Check A Vet is 501(c)(3) – tax exempt – organization focused on creation of peer support groups for vets, their families, and friends. Like any suicide-prevention effort, Check A Vet works with mental health experts and the medical community. The aim was a program like Alcoholics Anonymous “without the 12 steps.”

Veterans need a place to communicate openly about their experiences and emotions. The emergency services are only recently moving into peer counseling models; the Critical Incident Stress Debriefing plan being used more by some elements of emergency services (fire and ambulance) and less by others (police, hospital emergency departments). This could be more due to the ongoing and continuing mission of police and ER staff as opposed to the “awaiting calls for service” departments.

When it’s military assets, they are in the extreme stress of the runup to battle, the actual engagements, and getting ready for the next operation until they are relieved. Then there’s little enough time for showers, hot chow, mail from home and gearing up to go back in; traditionally there’s no ‘critical incident debriefing.’

Their service life is the critical incident.

Still, talking to those in like circumstances in an atmosphere where confidences will be held helps to decompress.

Image from checkavet.org

Check A Vet is served by former Acting Defense Secretary Christopher C. Miller as Vice President and CW4 (retired) Michael R. Carmichael as President and Founder. Carmichael had 22 years in Special Forces. According to the release, he “is now devoting his life to preventing veteran suicide through Check A Vet.”

It’s an awesome task, requiring someone who won’t give up.

As to the mission, the release states “Chief Michael Carmichael exemplifies his generation of veterans who are not relying on the government to solve problems, but who are instead committing their lives to generating local solutions – “Veterans-helping-Veterans.” Not a high-ranking former officer with bountiful resources and a network of supporters, Chief travels America generating awareness and creating a community of veterans, families and citizens committed to outcomes.”

We wish CW4 Carmichael and his group great success.
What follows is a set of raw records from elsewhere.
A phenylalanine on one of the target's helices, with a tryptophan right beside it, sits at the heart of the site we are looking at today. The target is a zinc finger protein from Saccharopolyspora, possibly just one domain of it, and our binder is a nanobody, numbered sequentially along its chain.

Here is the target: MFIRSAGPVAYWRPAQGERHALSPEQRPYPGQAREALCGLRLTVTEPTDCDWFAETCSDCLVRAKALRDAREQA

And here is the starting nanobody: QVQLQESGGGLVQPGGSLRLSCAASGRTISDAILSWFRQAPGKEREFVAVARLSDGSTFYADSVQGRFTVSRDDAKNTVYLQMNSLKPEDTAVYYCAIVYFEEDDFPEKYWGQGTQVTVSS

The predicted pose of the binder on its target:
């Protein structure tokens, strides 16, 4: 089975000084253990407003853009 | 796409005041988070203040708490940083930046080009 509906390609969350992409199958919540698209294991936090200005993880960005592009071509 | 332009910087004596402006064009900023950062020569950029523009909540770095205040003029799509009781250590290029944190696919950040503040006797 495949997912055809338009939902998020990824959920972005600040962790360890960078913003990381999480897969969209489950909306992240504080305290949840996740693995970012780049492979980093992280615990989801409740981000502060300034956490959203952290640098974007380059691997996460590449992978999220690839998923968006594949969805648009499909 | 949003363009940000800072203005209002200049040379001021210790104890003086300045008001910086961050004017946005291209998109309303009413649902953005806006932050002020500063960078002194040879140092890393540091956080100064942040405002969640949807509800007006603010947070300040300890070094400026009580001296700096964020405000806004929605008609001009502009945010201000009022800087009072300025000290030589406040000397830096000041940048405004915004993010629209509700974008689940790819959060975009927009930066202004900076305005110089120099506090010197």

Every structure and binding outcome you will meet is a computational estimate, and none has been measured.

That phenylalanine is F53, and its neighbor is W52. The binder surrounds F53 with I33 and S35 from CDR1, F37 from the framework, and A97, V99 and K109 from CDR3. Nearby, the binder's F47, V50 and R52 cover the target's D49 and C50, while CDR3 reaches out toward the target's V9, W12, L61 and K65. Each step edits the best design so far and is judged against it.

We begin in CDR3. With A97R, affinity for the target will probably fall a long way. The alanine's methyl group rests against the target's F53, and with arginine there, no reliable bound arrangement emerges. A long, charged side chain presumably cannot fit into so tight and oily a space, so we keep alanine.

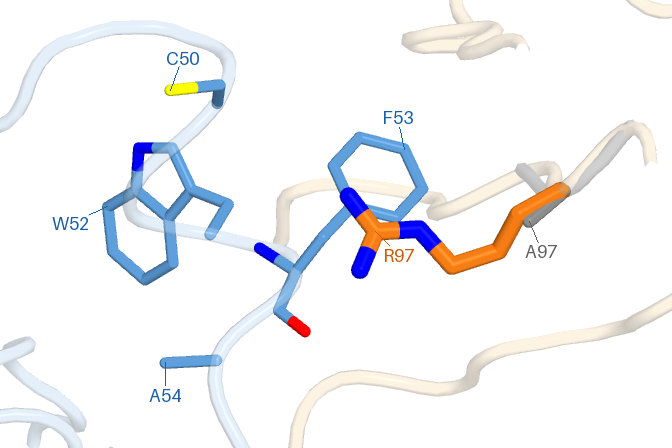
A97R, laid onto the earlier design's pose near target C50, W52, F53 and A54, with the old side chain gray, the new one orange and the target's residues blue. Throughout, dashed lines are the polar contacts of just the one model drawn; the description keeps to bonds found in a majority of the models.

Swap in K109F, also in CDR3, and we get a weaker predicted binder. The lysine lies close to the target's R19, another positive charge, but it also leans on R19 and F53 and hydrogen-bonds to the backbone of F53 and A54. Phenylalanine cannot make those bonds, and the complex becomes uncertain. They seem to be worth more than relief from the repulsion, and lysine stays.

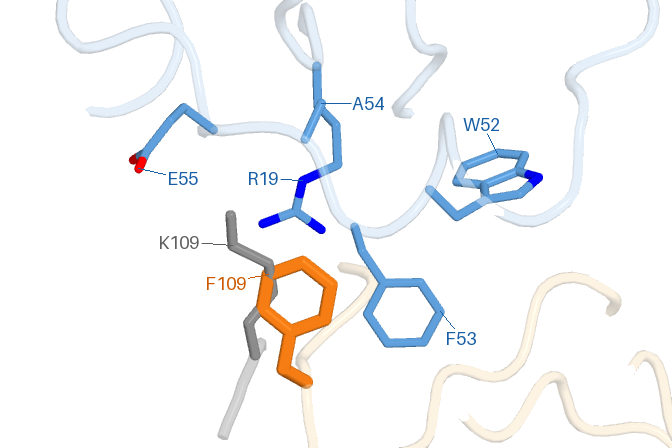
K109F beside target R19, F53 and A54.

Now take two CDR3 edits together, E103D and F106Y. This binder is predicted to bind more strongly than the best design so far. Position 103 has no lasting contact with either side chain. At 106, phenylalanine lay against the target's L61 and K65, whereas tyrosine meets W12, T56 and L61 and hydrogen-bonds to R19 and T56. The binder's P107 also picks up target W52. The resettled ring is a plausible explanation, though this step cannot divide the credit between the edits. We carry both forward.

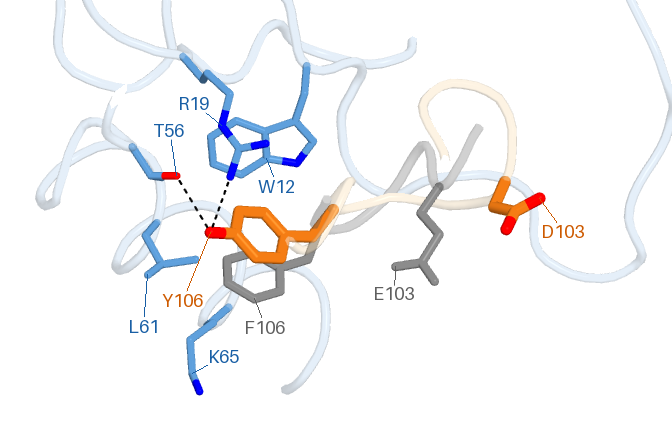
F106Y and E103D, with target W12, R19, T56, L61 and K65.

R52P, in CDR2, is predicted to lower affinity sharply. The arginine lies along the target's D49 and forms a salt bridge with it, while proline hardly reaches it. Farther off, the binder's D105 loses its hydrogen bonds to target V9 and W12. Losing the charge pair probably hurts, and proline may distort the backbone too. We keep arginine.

Whether the actual loss numbers are 17 veterans per day – or the estimated 44 vets per day – one is far too many.

It’s appropriate to concern ourselves with veteran suicides as we approach Memorial Day. According to the usmemorialday.org website, “Memorial Day, originally called Decoration Day, is a day of remembrance for those who have died in service of the United States of America.” I would argue that our people who die well after their service due to the mental stressors of that service have “died in service of the United States of America.”

We need to stop the bleeding. Reach out to your fellow vets. “Check the oil.” Make sure they’re okay.